You already know most projects struggle to finish on time and within budget. You’ve seen it happen more than once. But when hard numbers back up what you’ve been seeing for years, it’s worth paying attention. The 2025 Project Management Study from FMI put data behind the patterns we all know too well and laid out where things are falling apart.
Turns out, only 2.5% of contractors say their projects consistently hit both the schedule and the budget. Two and a half percent. That’s it. The rest are caught somewhere between scrambling and surviving.
The study lays out exactly what high-performing contractors are doing differently, and it’s all straightforward, practical stuff that gets results. It’s just a matter of showing up early, planning like you mean it, and getting the right people bought in before the boots hit the ground.
Let’s break it down.
Get Your PMs in the Room Before the Bid
FMI’s data shows a clear link between early project manager involvement and profitability. When PMs are involved in estimating, even moderately, the chance of hitting profit margins jumps from 55% to 78%. That’s a massive difference.
But it’s a balancing act. Overdo it, and you pull PMs too far from managing the actual job. You’re not looking to turn them into estimators. You just want them in the right meetings, at the right time.
The study calls out four areas where PM input matters most before the bid goes out:
- Productivity assumptions
- Procurement and lead-time risks
- High-variance quantities
- Schedule and resource planning
That’s the stuff that either saves or sinks your margins.
Planning Is the Backbone of Execution
Glancing at a plan won’t cut it. The best teams dig in and make it count.
When FMI asked execs and PMs how thorough their planning process was, there was a surprising gap. Only 20% of execs said pre-job planning was thorough and proactive. PMs said 35%.
The disconnect means the process isn’t consistent, and that lack of consistency shows up in the results.
Firms that take planning seriously and enforce structured practices meet or exceed profit targets 81% of the time.
So what’s in the way?
- No standard process
- No accountability
- No time carved out to do it right
The fix is simple. Set the standard. Make time. Run a process your teams can count on.

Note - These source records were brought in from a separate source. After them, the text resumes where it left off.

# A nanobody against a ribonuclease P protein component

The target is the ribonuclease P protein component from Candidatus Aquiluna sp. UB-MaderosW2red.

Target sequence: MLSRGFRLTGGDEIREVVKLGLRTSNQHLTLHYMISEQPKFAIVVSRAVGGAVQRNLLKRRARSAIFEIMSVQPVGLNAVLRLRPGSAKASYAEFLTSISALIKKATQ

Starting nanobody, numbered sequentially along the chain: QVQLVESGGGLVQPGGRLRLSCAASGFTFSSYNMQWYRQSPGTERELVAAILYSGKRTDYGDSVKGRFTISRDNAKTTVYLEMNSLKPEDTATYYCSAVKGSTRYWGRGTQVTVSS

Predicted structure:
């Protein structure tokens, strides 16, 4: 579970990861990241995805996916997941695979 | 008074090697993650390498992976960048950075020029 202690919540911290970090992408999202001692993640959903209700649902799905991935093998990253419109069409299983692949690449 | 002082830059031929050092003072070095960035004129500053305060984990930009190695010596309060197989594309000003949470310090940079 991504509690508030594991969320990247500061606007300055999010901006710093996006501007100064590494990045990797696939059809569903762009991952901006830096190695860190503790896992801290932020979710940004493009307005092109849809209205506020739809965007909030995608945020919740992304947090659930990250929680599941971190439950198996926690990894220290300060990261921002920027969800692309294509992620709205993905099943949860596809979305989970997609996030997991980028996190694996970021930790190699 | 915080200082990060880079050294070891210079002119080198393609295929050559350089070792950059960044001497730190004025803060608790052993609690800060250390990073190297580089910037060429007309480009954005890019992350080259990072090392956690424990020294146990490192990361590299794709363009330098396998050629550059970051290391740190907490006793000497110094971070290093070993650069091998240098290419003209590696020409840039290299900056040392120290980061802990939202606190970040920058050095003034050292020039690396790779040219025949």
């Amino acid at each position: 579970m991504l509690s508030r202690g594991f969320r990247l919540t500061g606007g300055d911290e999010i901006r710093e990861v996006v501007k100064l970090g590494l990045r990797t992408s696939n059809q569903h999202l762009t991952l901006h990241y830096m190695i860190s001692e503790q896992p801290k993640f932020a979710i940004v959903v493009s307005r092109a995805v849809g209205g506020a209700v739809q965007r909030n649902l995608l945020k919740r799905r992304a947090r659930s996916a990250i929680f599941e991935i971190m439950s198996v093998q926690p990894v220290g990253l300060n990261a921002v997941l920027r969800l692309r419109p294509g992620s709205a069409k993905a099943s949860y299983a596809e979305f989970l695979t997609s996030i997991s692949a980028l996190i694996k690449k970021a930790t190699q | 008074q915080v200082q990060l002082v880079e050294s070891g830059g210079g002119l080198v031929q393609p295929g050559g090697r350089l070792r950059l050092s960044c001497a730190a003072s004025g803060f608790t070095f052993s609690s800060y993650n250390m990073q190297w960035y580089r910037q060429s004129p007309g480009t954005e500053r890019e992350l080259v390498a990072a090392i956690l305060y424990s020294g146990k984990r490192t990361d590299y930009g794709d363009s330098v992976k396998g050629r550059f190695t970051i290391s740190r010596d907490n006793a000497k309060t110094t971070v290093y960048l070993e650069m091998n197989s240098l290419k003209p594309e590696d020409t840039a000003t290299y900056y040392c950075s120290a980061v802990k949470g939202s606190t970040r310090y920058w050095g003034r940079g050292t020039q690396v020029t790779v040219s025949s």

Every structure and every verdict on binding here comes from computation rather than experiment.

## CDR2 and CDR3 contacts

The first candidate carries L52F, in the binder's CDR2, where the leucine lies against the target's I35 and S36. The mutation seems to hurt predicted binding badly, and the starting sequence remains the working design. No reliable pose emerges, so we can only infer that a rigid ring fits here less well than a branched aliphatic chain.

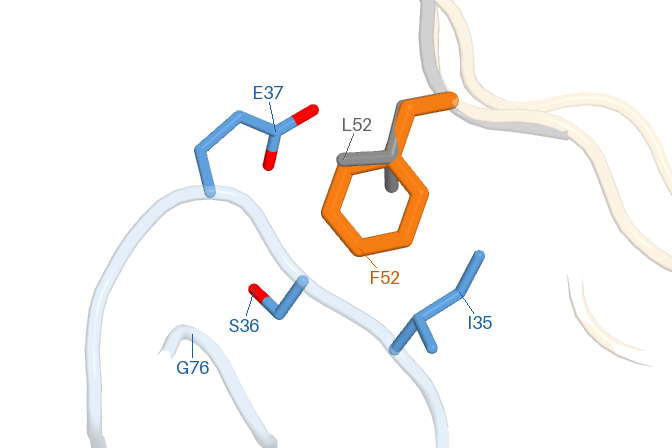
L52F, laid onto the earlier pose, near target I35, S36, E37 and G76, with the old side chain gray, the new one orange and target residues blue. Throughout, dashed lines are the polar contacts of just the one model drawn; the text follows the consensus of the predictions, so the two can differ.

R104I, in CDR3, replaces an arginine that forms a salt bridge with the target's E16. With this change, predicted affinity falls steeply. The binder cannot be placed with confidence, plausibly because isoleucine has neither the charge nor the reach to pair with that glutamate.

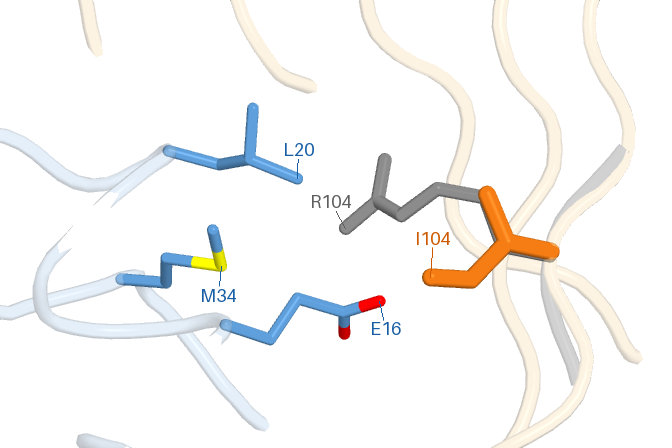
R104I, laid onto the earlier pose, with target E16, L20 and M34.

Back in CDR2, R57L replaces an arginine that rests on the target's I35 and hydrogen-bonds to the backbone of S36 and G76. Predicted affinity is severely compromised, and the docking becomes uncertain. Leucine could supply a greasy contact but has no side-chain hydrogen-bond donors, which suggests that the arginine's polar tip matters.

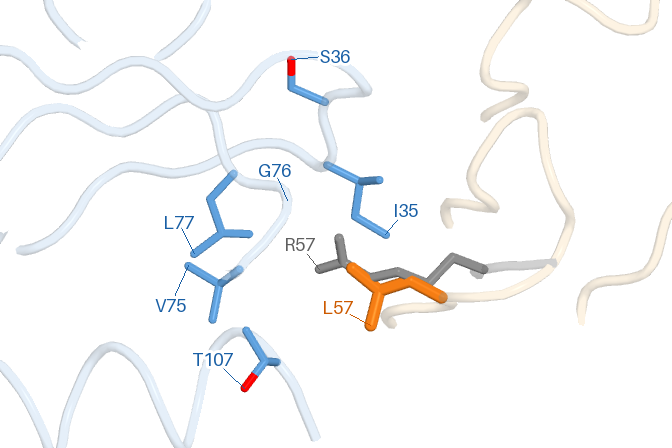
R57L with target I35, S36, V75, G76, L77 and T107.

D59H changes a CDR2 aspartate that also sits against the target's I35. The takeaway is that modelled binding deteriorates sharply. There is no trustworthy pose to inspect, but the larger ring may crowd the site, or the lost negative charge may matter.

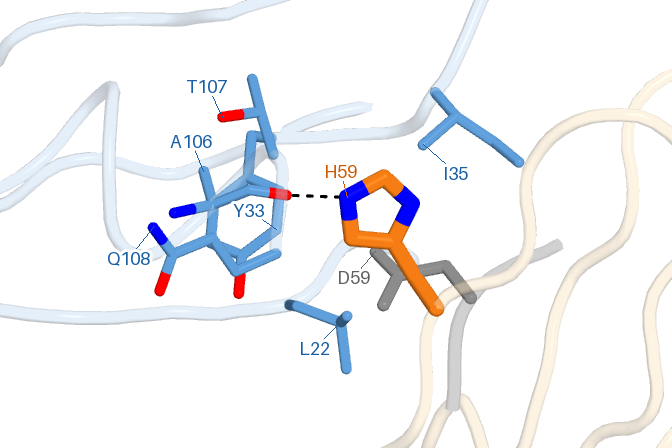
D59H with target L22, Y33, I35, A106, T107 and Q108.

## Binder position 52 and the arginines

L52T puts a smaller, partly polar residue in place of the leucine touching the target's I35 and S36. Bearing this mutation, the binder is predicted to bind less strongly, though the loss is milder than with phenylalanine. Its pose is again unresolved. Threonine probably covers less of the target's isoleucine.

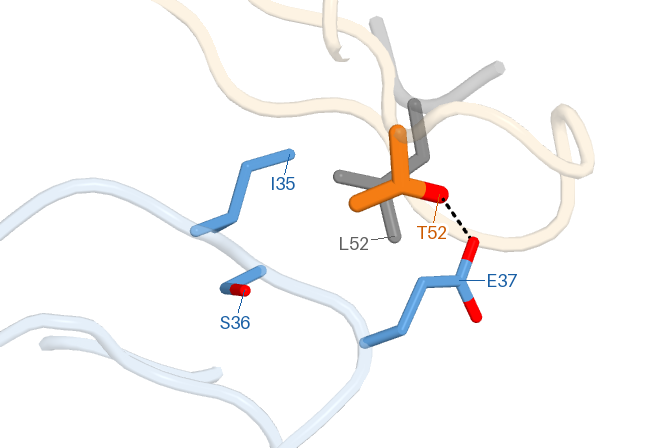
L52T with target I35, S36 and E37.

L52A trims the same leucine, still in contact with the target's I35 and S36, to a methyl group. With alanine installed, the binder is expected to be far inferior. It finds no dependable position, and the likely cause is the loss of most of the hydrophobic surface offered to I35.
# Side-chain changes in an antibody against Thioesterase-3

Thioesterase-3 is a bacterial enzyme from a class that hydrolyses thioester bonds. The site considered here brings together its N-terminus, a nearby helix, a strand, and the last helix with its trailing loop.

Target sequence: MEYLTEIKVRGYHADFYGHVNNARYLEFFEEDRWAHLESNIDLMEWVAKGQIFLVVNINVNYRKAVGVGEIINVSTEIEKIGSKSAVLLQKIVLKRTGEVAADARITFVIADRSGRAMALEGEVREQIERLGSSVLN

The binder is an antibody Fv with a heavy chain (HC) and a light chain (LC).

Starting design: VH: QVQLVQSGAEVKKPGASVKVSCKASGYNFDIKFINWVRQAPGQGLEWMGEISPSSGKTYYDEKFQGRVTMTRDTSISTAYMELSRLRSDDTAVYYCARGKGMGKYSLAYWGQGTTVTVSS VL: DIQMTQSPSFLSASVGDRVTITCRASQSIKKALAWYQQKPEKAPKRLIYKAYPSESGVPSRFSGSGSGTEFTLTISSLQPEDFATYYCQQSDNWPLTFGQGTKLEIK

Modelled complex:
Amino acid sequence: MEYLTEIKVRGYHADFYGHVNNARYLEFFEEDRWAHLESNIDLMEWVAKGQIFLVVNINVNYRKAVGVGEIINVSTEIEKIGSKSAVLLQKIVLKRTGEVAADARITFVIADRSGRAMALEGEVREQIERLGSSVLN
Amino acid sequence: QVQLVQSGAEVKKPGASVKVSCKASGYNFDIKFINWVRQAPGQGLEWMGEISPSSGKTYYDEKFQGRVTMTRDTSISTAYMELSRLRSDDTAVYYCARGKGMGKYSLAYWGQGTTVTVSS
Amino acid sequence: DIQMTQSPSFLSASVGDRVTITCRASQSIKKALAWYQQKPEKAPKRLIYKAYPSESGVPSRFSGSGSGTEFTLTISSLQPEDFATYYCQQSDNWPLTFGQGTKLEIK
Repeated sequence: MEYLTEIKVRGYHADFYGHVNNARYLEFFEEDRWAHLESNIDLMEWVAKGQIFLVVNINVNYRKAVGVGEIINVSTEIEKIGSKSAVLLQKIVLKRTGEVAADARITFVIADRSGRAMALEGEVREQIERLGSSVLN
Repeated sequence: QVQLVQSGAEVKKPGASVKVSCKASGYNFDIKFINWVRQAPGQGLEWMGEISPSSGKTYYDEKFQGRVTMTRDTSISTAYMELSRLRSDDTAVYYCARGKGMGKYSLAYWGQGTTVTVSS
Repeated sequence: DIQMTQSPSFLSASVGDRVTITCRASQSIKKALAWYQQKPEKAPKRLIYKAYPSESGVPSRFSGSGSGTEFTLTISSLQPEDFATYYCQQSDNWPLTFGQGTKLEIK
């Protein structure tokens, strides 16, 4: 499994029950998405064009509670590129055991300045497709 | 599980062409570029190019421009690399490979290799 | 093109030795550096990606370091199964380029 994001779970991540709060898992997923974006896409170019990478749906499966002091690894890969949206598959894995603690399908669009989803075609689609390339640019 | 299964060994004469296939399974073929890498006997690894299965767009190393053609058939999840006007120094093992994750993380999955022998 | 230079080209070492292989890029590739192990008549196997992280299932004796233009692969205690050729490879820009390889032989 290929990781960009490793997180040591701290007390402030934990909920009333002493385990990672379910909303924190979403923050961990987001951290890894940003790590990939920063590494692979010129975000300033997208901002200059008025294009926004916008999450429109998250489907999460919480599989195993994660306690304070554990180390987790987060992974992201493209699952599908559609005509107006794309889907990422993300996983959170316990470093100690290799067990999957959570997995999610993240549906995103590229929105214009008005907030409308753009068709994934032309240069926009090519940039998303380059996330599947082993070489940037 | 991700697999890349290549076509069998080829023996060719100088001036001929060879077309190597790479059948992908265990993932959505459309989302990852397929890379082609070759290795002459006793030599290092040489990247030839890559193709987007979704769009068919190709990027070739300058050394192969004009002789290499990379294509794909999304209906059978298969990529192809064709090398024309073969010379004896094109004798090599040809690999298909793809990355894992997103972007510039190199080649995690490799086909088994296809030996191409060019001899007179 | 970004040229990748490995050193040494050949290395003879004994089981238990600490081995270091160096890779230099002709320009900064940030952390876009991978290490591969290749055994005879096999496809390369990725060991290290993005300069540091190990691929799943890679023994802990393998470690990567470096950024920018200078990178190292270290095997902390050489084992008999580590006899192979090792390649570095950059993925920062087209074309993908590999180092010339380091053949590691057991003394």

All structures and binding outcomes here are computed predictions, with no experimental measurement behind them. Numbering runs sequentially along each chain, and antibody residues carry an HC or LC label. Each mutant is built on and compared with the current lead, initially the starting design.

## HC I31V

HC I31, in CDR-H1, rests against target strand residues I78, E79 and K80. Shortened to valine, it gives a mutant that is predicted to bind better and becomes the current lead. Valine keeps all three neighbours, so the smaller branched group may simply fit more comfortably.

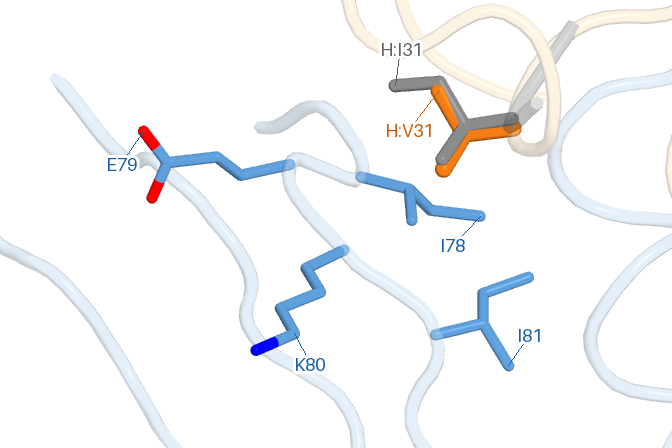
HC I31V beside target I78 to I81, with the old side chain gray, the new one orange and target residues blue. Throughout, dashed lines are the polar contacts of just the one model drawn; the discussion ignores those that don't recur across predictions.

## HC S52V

If the Field’s Not Bought In, You’re Already Losing
Planning in the office is one thing. Getting buy-in from the field is another.
FMI found that when field leaders co-own the plan before mobilization, jobs finish on or ahead of schedule 76% of the time. Without that level of buy-in, schedule performance drops to 58%.
This is a critical step, but only 25% of execs say their PMs consistently secure field alignment before the job starts.
You can have the best plan on paper, but if your super doesn’t believe in it (or doesn’t even know it exists) you’re headed for delays, blown budgets, and finger-pointing.
Get your field leaders in the loop early. Make the plan something they can stand behind, not something handed to them the morning of mobilization.
Change Orders Are Where Discipline Really Pays Off
If your change order process is messy, you’re losing time and money. No surprise there. But the numbers from FMI drive it home.
Contractors with a consistent change order process meet or beat schedule expectations 80% of the time. Those without that consistency hit the mark only 65% of the time.
It’s an even bigger deal for specialty trades. Those who keep their change orders tight see 87% profit reliability. That drops to 64% for folks with loose or inconsistent processes.
The message is simple: put a system in place and stick to it.
Bottom Line
This study spells out what the best-run contractors are already doing:
- Bring PMs in before the bid goes out.
- Plan the job like it’s part of the job.
- Get the field aligned early.
- Run change orders with discipline.
None of this is flashy, but it works. You can’t control every curveball on a job, but you can control how your team prepares and executes.
The firms doing that are the ones making money. The rest are just getting by.